== GIVEN INFORMATION ==

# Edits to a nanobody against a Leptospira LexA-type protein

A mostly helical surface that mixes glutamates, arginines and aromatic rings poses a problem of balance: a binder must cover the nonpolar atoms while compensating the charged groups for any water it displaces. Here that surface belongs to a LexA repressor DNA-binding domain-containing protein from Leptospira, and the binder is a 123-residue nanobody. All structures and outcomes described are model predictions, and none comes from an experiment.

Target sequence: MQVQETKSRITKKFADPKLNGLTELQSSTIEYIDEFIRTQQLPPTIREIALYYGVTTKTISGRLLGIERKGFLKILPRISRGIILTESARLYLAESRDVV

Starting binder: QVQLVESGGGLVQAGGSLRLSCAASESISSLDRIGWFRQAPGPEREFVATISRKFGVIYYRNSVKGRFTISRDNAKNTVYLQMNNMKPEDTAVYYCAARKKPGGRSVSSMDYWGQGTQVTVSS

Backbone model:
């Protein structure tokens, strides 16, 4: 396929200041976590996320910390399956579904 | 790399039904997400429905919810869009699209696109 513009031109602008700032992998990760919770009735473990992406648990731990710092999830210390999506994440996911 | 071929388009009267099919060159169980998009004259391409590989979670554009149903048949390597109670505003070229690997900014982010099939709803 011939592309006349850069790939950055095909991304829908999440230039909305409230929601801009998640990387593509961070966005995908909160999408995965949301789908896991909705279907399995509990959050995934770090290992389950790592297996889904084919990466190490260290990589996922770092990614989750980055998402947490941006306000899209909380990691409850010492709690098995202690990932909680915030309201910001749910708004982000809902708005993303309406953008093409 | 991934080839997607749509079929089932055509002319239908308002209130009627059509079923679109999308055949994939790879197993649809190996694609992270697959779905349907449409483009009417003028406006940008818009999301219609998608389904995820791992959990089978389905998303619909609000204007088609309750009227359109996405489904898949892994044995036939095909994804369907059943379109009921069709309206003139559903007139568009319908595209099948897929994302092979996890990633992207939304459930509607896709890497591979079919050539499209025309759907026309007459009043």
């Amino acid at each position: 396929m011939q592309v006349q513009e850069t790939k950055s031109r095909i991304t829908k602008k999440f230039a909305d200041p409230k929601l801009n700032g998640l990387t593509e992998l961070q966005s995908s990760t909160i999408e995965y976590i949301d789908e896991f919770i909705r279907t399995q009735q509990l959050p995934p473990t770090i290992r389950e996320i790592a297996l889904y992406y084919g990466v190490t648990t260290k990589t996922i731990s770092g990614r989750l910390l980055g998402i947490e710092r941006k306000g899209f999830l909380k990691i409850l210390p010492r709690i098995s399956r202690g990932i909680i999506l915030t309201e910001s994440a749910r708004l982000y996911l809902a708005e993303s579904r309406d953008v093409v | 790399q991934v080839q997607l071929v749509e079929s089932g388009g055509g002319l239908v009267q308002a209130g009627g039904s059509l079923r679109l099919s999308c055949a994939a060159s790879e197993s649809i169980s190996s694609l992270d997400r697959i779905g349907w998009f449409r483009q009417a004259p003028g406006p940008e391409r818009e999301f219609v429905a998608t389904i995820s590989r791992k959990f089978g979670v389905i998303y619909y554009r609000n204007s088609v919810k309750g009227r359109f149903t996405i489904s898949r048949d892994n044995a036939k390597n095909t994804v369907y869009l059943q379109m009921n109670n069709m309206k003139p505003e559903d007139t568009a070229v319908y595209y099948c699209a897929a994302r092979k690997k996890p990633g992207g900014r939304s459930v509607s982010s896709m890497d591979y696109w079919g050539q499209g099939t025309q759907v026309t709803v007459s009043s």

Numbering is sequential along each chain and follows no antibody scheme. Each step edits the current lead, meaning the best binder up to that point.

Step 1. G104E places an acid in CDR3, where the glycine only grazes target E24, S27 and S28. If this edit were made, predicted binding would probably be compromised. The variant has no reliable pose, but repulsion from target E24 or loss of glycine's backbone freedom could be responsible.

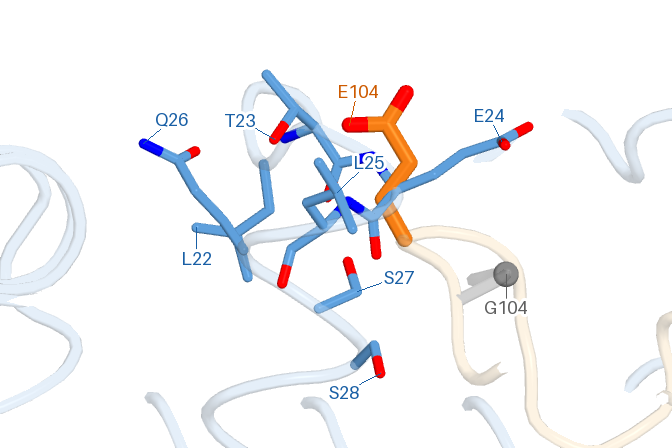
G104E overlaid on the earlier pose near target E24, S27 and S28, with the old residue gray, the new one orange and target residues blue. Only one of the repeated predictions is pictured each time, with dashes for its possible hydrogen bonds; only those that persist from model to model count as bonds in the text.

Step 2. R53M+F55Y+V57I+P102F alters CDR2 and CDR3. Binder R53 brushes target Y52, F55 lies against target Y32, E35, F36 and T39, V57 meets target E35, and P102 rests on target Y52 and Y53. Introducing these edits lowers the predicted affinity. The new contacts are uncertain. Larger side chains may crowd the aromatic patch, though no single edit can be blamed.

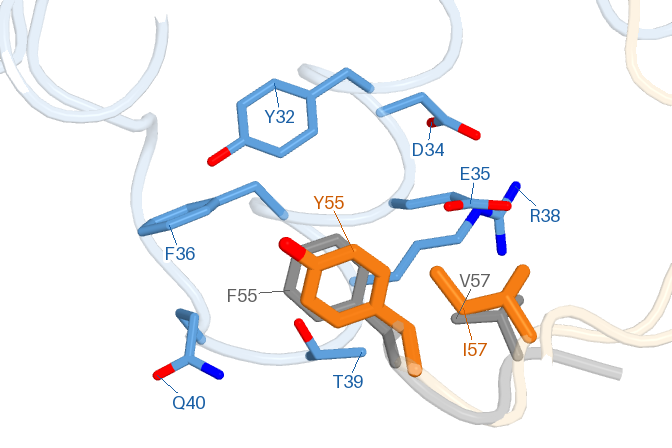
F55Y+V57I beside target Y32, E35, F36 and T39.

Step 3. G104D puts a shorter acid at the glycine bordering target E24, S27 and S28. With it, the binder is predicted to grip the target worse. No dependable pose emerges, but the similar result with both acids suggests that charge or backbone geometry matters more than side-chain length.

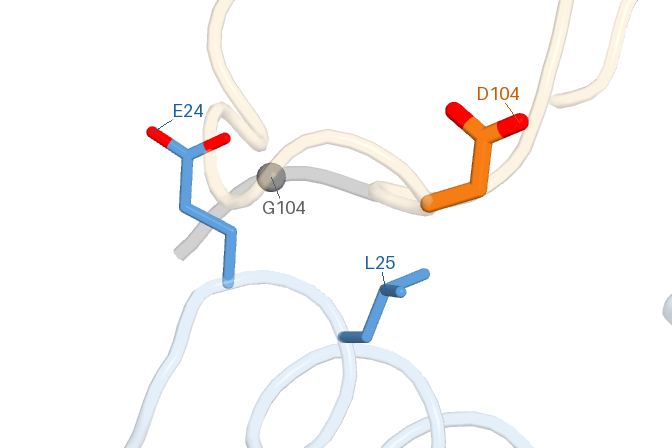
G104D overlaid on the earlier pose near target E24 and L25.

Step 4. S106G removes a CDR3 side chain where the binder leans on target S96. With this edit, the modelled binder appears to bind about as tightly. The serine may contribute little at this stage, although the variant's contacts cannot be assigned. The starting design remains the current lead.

===

YOUR INSTRUCTIONS
Exactly reproduce the lines that run from the line with "G104D overlaid on" through the last line of the records, inclusive.

SOLUTION FOR THIS EXERCISE
G104D overlaid on the earlier pose near target E24 and L25.

Step 4. S106G removes a CDR3 side chain where the binder leans on target S96. With this edit, the modelled binder appears to bind about as tightly. The serine may contribute little at this stage, although the variant's contacts cannot be assigned. The starting design remains the current lead.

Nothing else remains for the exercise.